Hamburg. Lucy Fricke über eine Diplomatin, die sich von ihrer Zunft abwendet – und Andrea Sawatzki schreibt ehrlich über die eigene Kindheit.
Ein Realist sei von Natur aus eher Pessimist als Optimist, heißt es. Aber wünschte man sich für die internationale Top-Diplomatie nicht eigentlich etwas anderes? Jemanden, der mit kühlem Kopf Idealist ist? Oder, in diesem Fall: Idealistin?
Nun, „Die Diplomatin“ (Claassen, 256 S., 22 Euro), nach der die in Hamburg geborene Schriftstellerin Lucy Fricke ihren neuesten Roman betitelt hat, verliert irgendwann den Glauben an die eigene Zunft und deren Wirkung auf das Weltgeschehen: „Es war lächerlich, so zu tun, als könnte man etwas ändern.“ Zwar spricht die Ich-Erzählerin an dieser Stelle über den Verkehr in Istanbul, wohin sie nach einem Scheitern auf der ersten Konsulats-Station verschickt wird – aber dieser Satz wirkt nicht zufällig allgemeingültiger.

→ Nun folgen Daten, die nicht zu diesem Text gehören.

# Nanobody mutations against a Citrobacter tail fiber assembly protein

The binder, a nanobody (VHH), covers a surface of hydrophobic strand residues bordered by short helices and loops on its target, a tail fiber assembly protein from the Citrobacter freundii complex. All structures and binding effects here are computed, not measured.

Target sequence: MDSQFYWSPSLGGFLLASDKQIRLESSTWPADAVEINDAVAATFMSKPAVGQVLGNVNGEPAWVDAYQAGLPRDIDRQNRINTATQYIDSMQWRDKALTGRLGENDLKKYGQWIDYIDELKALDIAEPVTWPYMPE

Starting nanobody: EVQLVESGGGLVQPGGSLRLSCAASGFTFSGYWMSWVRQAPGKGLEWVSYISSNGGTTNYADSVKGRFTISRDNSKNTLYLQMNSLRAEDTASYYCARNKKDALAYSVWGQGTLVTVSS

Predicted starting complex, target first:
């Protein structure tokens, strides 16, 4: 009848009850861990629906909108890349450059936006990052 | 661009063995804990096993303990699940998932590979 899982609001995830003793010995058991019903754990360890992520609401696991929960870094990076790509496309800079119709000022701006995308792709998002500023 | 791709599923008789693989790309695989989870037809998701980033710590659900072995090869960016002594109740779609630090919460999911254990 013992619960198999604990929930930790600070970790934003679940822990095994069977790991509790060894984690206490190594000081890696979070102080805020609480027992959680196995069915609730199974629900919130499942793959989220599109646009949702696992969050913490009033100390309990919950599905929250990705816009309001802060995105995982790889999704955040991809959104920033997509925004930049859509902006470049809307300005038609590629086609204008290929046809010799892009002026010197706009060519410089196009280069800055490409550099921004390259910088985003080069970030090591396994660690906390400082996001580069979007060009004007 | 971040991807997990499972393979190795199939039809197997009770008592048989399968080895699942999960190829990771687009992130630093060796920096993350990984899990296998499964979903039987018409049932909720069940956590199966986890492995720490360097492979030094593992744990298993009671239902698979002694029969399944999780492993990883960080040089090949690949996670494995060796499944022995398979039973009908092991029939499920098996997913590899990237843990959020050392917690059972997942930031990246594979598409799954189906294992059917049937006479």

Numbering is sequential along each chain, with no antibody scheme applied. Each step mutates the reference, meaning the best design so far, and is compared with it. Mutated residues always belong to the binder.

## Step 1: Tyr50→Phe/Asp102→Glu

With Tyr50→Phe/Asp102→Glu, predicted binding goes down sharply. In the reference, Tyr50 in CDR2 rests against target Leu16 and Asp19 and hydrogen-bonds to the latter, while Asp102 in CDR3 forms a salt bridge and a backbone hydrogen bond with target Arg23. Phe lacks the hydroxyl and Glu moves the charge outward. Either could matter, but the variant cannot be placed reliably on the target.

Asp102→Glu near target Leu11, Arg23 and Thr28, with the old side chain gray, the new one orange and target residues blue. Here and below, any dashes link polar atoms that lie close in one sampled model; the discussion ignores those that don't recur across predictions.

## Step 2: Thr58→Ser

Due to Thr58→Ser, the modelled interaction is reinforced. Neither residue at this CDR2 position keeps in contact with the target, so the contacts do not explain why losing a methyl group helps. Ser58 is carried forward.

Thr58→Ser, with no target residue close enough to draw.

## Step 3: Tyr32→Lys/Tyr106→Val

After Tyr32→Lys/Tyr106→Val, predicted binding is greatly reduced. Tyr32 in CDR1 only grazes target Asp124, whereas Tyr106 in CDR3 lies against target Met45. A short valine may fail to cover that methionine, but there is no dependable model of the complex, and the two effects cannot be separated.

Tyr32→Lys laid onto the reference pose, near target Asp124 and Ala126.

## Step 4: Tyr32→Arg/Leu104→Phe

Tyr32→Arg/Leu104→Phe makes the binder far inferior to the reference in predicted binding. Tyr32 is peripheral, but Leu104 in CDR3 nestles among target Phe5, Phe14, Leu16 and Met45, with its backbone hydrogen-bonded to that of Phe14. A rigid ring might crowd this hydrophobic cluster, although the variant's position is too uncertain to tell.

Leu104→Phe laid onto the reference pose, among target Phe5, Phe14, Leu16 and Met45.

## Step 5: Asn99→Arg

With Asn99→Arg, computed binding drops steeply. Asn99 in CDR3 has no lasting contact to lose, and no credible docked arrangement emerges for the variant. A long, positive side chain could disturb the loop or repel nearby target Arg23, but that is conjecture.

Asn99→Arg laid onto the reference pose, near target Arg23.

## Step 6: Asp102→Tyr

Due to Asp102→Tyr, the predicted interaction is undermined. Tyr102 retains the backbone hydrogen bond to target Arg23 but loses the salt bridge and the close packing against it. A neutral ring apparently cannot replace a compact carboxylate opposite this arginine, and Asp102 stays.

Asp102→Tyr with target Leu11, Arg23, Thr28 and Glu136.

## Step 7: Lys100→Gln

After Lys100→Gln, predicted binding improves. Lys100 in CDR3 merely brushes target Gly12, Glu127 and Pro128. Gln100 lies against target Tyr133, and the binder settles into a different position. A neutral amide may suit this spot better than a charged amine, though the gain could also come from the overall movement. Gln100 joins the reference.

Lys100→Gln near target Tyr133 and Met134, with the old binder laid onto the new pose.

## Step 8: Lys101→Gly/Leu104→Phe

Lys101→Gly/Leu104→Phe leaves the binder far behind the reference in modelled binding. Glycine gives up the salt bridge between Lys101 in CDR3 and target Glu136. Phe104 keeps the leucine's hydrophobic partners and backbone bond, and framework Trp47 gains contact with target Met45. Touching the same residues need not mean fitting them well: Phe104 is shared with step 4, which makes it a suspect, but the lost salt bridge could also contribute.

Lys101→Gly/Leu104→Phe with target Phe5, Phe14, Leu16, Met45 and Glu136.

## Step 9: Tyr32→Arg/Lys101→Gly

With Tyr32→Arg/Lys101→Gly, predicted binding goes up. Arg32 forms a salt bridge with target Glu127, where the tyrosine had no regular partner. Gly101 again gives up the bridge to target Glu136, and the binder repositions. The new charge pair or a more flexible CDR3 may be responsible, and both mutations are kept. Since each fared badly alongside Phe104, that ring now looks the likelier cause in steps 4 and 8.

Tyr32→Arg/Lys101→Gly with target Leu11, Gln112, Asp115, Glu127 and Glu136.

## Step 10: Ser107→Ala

Buchkritik: Lucy Fricke liest im Literaturhaus
Ist es desillusionierend, einen Roman darüber zu lesen, wie desillusionierend die Diplomatie („Die mit den freundlichen Lügen“) für jene sein kann, die mal an sie geglaubt haben? Zumal in Zeiten wie diesen? Durchaus. Aber es so fein und klug, so kurzweilig und gegenwärtig, so greifbar und nachdenklich aufgeschrieben zu bekommen, bereitet halt trotzdem ein großes Lektürevergnügen.

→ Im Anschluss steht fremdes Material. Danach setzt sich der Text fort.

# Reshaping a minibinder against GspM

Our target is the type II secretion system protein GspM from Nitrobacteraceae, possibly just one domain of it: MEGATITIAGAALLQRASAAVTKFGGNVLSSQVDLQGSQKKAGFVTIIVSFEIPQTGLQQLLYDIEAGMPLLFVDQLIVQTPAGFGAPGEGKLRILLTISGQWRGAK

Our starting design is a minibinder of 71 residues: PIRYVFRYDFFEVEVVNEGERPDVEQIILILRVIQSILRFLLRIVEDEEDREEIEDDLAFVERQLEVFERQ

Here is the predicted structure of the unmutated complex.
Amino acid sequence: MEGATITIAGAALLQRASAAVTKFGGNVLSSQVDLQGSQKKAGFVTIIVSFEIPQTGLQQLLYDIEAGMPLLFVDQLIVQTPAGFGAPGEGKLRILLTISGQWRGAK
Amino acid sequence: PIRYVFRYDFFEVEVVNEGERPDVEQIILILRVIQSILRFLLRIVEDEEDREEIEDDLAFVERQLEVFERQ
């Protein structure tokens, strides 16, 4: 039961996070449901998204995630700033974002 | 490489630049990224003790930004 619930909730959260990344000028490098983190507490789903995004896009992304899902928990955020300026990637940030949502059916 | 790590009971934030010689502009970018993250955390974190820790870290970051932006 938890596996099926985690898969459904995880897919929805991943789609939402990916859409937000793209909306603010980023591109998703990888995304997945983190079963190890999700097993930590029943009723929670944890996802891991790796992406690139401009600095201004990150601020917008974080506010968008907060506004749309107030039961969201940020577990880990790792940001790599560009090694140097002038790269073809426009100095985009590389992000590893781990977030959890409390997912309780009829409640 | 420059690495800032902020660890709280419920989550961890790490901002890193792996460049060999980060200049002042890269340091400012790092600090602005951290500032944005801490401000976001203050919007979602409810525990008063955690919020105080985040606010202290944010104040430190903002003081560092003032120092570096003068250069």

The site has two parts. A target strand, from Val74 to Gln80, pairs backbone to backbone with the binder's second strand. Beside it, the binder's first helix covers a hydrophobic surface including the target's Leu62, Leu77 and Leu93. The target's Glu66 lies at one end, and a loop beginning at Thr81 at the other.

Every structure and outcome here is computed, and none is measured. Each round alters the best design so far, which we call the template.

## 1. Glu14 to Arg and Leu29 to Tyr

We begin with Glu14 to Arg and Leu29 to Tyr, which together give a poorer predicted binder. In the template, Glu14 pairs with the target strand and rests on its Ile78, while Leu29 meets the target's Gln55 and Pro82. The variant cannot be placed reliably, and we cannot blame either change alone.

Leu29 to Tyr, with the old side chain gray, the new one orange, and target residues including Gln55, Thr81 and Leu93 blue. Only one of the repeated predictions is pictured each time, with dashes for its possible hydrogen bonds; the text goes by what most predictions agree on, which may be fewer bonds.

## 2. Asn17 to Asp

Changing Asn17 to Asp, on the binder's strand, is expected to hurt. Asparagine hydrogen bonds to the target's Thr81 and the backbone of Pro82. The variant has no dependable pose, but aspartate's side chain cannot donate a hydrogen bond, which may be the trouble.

Am Dienstag liest Lucy Fricke bei den Hamburger Frühjahrslesetagen „High Voltage“ im Literaturhaus aus „Die Diplomatin“ (12.4., 19.30 Uhr – es gibt auch Streamingtickets) und erzählt davon, wie ihr während ihrer Recherchen der Einblick in Botschaften und Konsulate bereitwillig gewährt wurde.

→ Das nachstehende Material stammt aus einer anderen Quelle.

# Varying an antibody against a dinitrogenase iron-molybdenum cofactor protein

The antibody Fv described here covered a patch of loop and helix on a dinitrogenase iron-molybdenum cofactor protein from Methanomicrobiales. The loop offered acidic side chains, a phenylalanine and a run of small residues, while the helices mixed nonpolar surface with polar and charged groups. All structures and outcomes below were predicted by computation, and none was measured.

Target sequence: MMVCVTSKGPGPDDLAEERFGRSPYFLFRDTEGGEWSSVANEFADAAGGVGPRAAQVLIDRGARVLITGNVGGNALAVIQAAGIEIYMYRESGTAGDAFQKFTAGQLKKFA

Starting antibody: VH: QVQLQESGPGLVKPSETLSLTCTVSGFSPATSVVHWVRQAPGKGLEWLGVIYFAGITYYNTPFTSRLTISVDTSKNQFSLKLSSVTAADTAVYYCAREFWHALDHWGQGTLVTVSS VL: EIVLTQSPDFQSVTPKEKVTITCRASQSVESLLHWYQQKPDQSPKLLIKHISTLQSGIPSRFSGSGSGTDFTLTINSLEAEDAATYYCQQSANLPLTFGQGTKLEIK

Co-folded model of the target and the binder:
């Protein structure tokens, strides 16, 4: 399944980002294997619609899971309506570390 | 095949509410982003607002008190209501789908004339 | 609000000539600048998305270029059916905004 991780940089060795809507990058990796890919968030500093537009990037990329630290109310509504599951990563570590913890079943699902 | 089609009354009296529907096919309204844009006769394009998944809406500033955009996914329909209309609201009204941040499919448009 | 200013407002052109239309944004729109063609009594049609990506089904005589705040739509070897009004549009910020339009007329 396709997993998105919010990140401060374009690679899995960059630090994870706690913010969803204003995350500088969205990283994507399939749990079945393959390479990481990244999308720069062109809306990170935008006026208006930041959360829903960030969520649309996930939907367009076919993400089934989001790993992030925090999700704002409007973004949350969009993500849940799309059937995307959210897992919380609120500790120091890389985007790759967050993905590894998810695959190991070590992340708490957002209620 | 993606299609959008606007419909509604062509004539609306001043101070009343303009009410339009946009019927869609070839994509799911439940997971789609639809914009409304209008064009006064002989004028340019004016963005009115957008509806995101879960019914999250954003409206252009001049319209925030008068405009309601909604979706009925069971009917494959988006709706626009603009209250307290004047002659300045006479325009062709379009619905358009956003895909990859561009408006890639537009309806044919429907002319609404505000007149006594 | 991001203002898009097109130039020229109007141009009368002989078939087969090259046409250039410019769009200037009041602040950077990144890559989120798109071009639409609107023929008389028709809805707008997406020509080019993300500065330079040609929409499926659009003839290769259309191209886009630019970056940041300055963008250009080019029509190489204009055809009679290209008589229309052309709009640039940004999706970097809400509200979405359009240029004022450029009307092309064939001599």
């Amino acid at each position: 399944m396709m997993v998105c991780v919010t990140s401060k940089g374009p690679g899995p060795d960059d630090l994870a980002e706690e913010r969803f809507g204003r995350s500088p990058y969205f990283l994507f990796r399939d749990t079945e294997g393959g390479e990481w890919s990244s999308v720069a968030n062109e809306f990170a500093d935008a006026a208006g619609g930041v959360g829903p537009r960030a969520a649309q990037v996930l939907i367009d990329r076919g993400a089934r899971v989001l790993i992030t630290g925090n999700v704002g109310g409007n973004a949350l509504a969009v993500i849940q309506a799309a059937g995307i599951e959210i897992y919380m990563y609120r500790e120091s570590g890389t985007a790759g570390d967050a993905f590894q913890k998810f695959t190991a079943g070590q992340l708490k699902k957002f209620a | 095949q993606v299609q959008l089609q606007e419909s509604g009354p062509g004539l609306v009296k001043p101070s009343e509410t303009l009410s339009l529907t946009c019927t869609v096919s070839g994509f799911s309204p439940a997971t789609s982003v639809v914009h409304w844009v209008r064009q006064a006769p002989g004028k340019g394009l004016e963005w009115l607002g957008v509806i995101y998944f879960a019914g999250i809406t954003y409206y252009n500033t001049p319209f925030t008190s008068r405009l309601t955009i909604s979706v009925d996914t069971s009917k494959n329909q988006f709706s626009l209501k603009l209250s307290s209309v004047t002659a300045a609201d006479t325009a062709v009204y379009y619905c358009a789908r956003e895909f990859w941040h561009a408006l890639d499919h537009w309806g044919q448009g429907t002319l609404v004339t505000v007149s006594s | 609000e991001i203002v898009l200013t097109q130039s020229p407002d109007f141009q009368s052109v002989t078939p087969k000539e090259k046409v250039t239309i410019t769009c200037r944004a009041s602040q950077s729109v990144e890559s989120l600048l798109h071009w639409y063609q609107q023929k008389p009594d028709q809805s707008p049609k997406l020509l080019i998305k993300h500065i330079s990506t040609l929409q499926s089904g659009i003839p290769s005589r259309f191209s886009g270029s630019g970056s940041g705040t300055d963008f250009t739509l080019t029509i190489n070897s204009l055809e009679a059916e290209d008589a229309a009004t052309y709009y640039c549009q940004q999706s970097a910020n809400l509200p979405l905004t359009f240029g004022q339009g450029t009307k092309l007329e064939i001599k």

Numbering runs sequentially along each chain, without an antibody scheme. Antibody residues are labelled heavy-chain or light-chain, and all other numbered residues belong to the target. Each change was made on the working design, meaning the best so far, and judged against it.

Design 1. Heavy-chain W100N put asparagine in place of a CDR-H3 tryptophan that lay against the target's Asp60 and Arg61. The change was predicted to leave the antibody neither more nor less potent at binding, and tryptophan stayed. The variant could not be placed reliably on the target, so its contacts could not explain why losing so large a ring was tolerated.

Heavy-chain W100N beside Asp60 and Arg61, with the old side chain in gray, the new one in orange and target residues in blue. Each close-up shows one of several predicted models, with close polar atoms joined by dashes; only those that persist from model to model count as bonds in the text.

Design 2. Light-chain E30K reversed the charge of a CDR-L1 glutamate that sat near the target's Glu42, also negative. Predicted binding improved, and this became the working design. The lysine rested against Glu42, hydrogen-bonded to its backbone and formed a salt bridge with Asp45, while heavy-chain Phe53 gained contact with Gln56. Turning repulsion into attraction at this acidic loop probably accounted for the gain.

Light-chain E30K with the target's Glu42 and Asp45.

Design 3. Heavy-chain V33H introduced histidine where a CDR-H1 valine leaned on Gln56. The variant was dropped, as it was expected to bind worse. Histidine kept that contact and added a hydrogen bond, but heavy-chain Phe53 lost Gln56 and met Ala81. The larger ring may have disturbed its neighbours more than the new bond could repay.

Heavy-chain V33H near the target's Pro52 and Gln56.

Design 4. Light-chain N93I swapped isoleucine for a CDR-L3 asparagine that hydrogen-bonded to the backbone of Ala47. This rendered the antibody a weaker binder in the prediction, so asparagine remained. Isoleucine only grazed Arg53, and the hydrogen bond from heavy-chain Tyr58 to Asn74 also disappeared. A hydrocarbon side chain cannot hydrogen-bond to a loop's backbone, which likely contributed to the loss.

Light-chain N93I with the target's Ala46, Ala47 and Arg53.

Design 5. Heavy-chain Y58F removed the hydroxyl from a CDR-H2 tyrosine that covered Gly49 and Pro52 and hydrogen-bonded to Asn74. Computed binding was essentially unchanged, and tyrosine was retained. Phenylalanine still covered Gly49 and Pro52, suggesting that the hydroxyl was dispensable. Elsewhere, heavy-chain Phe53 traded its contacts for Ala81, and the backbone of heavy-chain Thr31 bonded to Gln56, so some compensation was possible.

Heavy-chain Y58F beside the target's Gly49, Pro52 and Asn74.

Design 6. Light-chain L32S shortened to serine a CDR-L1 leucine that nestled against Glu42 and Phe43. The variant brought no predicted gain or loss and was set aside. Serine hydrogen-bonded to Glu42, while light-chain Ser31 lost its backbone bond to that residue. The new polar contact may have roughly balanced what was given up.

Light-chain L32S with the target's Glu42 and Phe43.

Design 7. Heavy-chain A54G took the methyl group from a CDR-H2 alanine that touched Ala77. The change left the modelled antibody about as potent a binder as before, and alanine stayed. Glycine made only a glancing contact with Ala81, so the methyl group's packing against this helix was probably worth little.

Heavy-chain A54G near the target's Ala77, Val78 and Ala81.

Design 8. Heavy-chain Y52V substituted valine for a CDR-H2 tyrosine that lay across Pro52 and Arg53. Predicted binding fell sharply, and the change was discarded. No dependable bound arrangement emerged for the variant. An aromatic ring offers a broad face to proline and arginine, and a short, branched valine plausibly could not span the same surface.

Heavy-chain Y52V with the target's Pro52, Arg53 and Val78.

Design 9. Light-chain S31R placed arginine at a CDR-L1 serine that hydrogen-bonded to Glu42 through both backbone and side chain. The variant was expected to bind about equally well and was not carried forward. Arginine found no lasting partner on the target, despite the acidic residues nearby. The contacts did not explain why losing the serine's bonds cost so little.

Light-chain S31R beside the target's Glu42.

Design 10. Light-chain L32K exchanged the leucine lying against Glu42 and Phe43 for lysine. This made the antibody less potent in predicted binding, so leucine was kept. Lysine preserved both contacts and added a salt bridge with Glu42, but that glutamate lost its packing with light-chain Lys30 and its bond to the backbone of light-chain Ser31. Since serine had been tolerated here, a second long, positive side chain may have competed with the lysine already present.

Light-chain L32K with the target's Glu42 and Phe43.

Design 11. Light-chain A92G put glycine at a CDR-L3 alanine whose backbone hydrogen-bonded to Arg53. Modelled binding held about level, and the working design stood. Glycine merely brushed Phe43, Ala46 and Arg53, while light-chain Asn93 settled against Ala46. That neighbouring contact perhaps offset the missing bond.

Sawatzki schreibt ihr persönlichstes Werk
Andrea Sawatzki (sehr rote Haare, sehr breites Lachen) gewährt ebenfalls Einblicke – in ihre eigene Vergangenheit. Sawatzki ist schon lange nicht mehr „nur“ erfolgreiche Schauspielerin. Wie unter anderem Joachim Meyerhoff, Edgar Selge, Matthias Brandt und ihr eigener Ehemann Christian Berkel schreibt auch Sawatzki Romane – und zwar solche, die auch gelesen werden. Schon ihr Debüt „Ein allzu braves Mädchen“ wurde ein „Spiegel“-Bestseller.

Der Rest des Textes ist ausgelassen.